Natural resource booms are capital booms. Changes in investment are abrupt, large and if managed well by provincial governments, relatively long-lasting. Population growth induced by the investment is rapid, mostly because of high in-migration and immigration. Because in-migrants and immigrants are often of ages younger than our current average age, population growth slows the rate of population aging.

It is easy to see the impact of energy and broader resource development in other provinces and states that previously had similar economic and demographic challenges to New Brunswick. Saskatchewan had a stagnant and aging population like New Brunswick as late as 2005, but aggressive development of its natural resource and energy sectors has increased their population from 1 million to 1.2 million in just 10 years. From all the in-migration, the population got younger.

In the U.S., researchers have documented that fracking resulted in higher numbers of births as a younger workforce migrated in. Plus, the higher incomes of young workers encouraged “pro-fertility choices.”

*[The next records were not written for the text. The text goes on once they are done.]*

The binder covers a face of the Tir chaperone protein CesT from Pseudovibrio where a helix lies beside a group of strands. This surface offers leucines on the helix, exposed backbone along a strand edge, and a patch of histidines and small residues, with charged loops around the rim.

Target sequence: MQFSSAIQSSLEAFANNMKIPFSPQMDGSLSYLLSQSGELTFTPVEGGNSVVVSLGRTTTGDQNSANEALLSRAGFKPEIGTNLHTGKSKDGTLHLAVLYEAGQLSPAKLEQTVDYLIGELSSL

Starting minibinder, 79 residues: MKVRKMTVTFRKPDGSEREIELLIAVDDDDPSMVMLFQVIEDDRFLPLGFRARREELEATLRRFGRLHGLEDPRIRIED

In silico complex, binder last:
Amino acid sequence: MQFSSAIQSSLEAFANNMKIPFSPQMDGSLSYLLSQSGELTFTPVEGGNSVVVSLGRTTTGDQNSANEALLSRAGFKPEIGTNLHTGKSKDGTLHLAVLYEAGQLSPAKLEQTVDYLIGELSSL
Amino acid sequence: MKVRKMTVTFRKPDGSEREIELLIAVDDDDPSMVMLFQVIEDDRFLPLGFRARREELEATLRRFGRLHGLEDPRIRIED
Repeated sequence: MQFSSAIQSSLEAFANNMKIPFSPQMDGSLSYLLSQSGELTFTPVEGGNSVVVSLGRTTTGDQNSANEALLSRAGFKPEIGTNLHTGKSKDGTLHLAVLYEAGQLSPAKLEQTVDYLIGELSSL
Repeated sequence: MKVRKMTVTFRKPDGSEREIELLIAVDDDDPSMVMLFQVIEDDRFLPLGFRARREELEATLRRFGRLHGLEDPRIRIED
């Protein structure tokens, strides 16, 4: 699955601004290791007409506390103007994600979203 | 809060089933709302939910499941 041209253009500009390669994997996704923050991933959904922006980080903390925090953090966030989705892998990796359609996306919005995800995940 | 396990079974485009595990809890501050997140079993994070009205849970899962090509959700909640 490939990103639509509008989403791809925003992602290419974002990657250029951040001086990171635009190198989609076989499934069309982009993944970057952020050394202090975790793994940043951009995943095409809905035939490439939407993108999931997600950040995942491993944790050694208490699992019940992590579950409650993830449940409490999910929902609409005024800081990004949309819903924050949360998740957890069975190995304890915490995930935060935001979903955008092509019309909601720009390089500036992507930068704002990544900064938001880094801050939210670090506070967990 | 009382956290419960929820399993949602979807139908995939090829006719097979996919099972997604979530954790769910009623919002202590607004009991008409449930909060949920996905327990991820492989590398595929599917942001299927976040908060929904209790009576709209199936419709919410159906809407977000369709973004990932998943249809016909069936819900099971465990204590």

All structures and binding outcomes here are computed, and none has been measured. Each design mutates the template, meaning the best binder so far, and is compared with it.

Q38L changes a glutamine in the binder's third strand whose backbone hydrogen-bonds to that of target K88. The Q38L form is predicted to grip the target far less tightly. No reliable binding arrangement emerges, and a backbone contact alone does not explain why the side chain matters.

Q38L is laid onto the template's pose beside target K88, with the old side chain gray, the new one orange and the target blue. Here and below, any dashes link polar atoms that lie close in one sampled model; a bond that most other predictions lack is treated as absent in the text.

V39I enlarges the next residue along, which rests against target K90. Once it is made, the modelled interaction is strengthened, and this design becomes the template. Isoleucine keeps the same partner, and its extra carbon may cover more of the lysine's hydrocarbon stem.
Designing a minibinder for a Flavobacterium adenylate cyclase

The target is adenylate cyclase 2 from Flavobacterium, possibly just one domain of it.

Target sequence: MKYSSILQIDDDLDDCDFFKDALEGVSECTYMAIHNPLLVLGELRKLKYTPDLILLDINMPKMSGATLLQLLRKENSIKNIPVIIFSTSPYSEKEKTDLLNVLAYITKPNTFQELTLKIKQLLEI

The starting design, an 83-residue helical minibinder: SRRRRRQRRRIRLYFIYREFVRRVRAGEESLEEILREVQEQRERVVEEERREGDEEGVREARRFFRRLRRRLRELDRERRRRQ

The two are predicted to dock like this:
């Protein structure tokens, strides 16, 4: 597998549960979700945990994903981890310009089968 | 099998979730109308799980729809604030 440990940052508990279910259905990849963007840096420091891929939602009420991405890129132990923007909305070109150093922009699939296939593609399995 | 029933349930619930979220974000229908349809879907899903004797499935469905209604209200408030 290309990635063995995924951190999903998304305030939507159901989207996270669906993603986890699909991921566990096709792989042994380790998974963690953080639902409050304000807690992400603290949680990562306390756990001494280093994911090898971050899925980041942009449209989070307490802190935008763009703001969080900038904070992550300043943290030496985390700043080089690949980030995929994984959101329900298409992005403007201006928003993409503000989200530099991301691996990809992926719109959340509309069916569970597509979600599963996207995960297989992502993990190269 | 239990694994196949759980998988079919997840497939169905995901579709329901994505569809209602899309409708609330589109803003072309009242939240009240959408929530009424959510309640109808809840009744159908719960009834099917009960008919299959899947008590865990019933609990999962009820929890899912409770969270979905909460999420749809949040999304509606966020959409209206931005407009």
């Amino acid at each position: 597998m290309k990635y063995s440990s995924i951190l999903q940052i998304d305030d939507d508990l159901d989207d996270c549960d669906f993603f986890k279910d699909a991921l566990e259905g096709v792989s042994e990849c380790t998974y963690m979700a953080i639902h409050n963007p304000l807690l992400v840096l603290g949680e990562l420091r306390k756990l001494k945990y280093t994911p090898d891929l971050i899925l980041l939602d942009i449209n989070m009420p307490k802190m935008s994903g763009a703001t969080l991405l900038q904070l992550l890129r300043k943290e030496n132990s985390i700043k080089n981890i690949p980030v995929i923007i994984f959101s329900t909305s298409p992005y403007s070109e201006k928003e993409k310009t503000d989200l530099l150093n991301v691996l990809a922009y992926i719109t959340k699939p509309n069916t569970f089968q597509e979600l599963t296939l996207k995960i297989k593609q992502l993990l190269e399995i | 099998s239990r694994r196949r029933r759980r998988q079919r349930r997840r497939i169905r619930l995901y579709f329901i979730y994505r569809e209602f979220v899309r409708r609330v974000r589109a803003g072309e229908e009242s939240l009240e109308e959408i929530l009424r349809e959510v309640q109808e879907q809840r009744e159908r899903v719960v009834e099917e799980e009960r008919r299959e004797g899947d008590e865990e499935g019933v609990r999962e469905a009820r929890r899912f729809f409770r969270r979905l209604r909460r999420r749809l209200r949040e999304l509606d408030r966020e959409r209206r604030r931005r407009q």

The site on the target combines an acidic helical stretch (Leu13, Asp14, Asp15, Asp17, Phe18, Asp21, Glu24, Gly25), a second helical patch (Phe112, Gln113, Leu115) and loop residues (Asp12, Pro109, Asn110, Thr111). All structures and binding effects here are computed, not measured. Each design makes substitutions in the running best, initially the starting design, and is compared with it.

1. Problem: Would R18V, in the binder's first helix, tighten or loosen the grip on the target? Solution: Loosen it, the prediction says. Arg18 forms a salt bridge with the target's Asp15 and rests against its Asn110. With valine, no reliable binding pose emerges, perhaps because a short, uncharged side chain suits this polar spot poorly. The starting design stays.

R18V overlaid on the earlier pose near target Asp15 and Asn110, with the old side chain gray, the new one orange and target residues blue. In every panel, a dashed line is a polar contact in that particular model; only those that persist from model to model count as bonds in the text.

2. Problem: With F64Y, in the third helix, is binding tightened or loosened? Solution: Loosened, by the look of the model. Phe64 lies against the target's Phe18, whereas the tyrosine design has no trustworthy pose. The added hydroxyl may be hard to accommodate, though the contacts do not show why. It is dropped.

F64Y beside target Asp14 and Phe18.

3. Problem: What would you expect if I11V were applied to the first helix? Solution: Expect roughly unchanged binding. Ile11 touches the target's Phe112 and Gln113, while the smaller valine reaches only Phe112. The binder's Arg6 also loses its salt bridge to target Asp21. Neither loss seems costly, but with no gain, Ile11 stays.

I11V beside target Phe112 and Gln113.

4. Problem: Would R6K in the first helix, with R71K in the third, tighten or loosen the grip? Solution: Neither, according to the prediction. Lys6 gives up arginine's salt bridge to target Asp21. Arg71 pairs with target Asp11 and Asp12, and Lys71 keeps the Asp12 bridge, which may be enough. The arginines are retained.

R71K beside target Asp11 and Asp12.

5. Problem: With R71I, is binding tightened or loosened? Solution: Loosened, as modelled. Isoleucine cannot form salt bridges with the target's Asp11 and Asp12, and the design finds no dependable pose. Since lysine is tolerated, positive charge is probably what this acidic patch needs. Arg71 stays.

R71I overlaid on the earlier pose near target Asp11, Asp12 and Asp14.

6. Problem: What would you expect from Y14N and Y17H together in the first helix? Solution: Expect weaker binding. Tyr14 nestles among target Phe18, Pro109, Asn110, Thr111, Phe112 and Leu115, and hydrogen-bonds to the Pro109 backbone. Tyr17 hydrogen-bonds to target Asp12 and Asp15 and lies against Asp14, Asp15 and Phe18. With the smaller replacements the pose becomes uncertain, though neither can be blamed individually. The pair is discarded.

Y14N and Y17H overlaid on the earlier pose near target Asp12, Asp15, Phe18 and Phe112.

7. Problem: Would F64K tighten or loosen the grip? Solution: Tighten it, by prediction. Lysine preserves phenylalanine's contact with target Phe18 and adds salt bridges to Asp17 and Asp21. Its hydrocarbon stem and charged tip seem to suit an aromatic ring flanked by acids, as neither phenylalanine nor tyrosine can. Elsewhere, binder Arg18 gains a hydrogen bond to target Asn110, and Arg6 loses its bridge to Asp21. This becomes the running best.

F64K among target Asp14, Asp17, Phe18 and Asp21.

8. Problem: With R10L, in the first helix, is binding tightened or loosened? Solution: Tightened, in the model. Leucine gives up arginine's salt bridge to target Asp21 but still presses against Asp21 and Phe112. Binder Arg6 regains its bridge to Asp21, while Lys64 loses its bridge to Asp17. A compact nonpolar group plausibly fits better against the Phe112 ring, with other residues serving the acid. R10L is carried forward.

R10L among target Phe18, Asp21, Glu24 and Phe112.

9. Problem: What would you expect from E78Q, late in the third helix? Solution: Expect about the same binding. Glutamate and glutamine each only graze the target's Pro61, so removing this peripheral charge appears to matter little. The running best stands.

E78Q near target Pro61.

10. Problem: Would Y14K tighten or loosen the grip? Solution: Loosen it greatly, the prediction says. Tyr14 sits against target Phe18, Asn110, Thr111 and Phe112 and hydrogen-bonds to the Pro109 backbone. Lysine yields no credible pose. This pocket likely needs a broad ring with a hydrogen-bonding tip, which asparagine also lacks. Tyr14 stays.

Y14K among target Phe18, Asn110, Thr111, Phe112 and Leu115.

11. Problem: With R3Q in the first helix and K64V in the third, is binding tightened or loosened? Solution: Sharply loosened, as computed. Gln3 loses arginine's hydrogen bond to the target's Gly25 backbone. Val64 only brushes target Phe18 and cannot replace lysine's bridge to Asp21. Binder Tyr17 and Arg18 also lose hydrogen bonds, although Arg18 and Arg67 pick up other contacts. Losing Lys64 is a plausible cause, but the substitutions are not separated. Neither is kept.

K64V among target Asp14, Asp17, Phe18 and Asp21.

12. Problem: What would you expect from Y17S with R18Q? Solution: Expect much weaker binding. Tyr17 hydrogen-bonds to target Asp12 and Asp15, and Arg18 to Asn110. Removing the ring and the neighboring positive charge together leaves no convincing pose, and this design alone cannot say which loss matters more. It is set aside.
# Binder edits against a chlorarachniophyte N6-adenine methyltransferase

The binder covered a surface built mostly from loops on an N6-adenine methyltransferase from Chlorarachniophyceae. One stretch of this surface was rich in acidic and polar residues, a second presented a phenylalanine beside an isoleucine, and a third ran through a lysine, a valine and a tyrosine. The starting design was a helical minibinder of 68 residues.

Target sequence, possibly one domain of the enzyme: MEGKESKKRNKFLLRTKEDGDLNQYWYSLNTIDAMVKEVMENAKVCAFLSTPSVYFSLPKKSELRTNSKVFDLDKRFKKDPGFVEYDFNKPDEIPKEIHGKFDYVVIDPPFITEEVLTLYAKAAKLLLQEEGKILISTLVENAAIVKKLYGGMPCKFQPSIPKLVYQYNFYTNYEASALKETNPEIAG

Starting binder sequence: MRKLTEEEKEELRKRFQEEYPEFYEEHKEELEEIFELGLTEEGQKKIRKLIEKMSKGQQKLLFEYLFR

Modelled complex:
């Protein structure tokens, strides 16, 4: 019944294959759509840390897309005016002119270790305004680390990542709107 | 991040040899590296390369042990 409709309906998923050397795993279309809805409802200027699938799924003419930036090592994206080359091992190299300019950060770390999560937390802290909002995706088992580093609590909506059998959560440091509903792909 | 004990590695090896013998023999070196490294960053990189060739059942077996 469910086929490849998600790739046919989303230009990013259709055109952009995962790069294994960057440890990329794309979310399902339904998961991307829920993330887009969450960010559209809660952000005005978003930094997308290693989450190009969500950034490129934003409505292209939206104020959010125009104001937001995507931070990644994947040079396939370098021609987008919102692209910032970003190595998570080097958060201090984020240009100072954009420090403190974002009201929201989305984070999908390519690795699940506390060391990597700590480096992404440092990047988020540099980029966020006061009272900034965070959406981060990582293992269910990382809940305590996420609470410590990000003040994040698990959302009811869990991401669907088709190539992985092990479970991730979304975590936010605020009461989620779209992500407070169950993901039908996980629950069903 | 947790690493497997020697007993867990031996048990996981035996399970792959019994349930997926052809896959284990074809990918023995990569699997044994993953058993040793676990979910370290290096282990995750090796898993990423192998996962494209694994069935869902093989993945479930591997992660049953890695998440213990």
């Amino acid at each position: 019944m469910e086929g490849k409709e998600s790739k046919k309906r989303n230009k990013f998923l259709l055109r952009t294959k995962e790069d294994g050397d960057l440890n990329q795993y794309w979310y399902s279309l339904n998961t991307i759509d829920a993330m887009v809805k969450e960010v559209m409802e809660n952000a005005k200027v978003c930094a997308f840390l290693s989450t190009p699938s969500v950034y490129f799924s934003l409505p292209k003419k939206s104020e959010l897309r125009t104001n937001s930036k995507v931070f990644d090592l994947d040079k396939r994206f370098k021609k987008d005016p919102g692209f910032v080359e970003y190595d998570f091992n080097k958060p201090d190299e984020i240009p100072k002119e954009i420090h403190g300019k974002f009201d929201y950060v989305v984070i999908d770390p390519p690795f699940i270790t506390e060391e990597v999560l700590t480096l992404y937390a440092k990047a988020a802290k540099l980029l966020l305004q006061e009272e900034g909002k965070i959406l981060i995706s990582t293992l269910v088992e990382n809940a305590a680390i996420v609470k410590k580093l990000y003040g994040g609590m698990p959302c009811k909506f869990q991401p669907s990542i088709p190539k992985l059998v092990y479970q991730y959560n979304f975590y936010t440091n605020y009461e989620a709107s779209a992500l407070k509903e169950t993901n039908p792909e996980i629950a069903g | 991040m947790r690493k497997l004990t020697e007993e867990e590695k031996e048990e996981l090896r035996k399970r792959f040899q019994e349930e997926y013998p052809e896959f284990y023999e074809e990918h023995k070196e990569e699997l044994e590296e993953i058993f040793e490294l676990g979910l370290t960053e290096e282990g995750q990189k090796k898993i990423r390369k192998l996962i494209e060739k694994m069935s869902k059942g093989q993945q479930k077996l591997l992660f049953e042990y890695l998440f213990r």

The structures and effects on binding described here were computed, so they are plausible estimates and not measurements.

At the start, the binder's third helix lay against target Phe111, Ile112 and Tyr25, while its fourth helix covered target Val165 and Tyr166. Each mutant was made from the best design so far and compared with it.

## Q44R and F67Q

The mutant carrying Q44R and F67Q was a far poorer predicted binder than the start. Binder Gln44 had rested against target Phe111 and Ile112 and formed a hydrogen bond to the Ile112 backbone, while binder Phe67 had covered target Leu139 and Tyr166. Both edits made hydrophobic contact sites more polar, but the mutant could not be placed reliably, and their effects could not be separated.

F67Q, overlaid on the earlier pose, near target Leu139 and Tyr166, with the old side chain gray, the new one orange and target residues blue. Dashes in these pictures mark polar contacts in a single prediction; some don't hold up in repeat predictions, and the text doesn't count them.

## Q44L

If the four parties can work together to address the five conditions above, then the province has a path forward to stimulate investment and income and population growth. If New Brunswick can resolve these issues, then we will have a playbook for the federal government and other provinces to create their own possibilities for resource based development.

This obviously won’t be easy, since policymaking in New Brunswick has been hampered by partisan opportunism and willful stubbornness against positive developments. This has eroded public support for change.

Addressing the five conditions for shale gas development provides a test of the capacity of the four parties to work together. Even if the collaborative approach to policy development fails voters will have a better understanding of why it didn’t work, and most importantly, as the province returns to the polls, which parties didn’t want it to work.

Herb Emery is a Brunswick News columnist and the Vaughan Chair in Regional Economics at the University of New Brunswick.

This article first appeared in Brunswick News publications – Nov. 7, 2018

The JDI Roundtable on Manufacturing Competitiveness in New Brunswick is an independent research program made possible through the generosity of J.D. Irving, Ltd. The funding supports arms-length research conducted at UNB.